Lhx2 maintains follicle stem cells in a quiescent, inactive state. (A) Histology of wild-type and Lhx2 KO skins at 11 weeks after graft. Wild-type follicles were still in telogen, but KO follicles prematurely entered anagen. (B) Upon shaving at 8 weeks, wild-type hairs did not grow back, confirming their resting state. In contrast, KO hairs grew back within 3 weeks. A small portion (*) of the wild-type graft grew hairs because of a wound. (C) CD34 expression is dramatically reduced in KO follicle bulges, irrespective of whether they are in telogen or anagen.
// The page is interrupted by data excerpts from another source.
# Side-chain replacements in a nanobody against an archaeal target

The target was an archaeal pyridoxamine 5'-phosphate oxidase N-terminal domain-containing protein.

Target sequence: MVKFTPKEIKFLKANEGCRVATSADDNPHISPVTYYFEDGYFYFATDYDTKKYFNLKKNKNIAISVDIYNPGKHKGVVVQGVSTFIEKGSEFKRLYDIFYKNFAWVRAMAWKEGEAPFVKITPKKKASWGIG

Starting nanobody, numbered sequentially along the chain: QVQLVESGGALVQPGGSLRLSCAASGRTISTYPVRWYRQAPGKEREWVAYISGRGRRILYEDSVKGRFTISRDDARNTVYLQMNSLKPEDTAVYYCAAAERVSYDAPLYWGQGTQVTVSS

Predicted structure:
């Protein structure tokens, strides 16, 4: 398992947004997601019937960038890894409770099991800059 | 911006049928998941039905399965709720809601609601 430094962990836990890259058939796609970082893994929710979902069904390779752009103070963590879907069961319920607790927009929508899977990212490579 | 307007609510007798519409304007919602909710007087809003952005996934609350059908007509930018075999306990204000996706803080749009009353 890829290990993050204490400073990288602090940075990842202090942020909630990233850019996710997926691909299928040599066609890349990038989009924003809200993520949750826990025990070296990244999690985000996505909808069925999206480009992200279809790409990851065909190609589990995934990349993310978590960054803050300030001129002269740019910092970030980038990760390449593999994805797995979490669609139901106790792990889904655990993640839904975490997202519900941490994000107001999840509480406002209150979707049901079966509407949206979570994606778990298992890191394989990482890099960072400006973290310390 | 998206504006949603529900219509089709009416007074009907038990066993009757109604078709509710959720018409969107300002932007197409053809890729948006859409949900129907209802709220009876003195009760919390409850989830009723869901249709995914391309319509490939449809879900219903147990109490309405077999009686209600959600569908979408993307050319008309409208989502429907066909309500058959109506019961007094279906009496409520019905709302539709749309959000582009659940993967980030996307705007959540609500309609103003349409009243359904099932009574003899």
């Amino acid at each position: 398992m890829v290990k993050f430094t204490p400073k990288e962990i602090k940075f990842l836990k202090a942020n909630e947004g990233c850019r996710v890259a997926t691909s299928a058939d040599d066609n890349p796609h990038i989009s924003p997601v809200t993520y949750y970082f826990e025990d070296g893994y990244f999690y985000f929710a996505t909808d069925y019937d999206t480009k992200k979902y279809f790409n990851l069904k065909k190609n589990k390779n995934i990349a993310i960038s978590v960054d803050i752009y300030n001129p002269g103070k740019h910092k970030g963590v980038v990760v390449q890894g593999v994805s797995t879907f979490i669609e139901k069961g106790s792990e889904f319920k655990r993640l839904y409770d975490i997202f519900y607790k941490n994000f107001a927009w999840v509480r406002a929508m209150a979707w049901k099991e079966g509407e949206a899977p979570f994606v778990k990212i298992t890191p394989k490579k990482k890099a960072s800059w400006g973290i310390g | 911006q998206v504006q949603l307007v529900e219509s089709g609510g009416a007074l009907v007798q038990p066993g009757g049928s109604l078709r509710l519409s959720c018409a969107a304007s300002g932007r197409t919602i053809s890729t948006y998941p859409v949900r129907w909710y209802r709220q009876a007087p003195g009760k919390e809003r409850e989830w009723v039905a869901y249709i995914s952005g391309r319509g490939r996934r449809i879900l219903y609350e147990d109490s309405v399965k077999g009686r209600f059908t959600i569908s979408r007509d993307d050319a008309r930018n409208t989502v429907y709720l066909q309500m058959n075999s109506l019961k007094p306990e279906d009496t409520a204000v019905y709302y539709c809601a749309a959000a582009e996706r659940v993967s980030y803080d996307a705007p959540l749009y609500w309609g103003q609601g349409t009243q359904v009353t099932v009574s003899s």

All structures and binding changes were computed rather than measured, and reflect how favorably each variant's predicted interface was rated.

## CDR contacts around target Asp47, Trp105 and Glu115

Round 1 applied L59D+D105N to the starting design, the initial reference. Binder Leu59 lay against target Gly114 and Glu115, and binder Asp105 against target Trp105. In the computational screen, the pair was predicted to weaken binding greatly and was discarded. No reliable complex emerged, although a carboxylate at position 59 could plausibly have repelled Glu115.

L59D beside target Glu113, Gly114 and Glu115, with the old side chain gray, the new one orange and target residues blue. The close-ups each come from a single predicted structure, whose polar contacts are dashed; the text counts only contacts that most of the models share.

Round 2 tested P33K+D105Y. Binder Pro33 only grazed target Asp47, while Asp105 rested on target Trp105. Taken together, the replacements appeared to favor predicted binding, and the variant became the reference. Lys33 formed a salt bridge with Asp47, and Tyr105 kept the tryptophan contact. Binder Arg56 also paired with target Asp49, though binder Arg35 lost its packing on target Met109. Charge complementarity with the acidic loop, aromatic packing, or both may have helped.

Shown are representative immunofluorescence images and FACS profiles of telogen follicles at 8 weeks, and CD34 quantification by flow cytometry in telogen and anagen follicles during the first post-natal cycle. (D) Loss of BrdU label retention in KO follicles. After a 3-day BrdU pulse on days 26 to 28 at the onset of anagen in both wild-type and KO skin grafts, and a 4-week chase when follicles had entered telogen (fig. S9), LRCs concentrated in the infrequently dividing bulge stem cells of wild-type follicles, but LRCs were diminished in Lhx2 KO skin. Shown are skin sections stained with antibody to BrdU and results of quantification by flow cytometry. (E) Increased BrdU incorporation by KO follicle stem cells. After a 4-hour BrdU pulse at day 40, when wild-type and KO follicles were in mid-anagen of their first postnatal hair cycle (fig. S9), cells were isolated and α6-integrin–expressing S-phase cells were quantified by flow cytometry. Scale bars, 40 μm.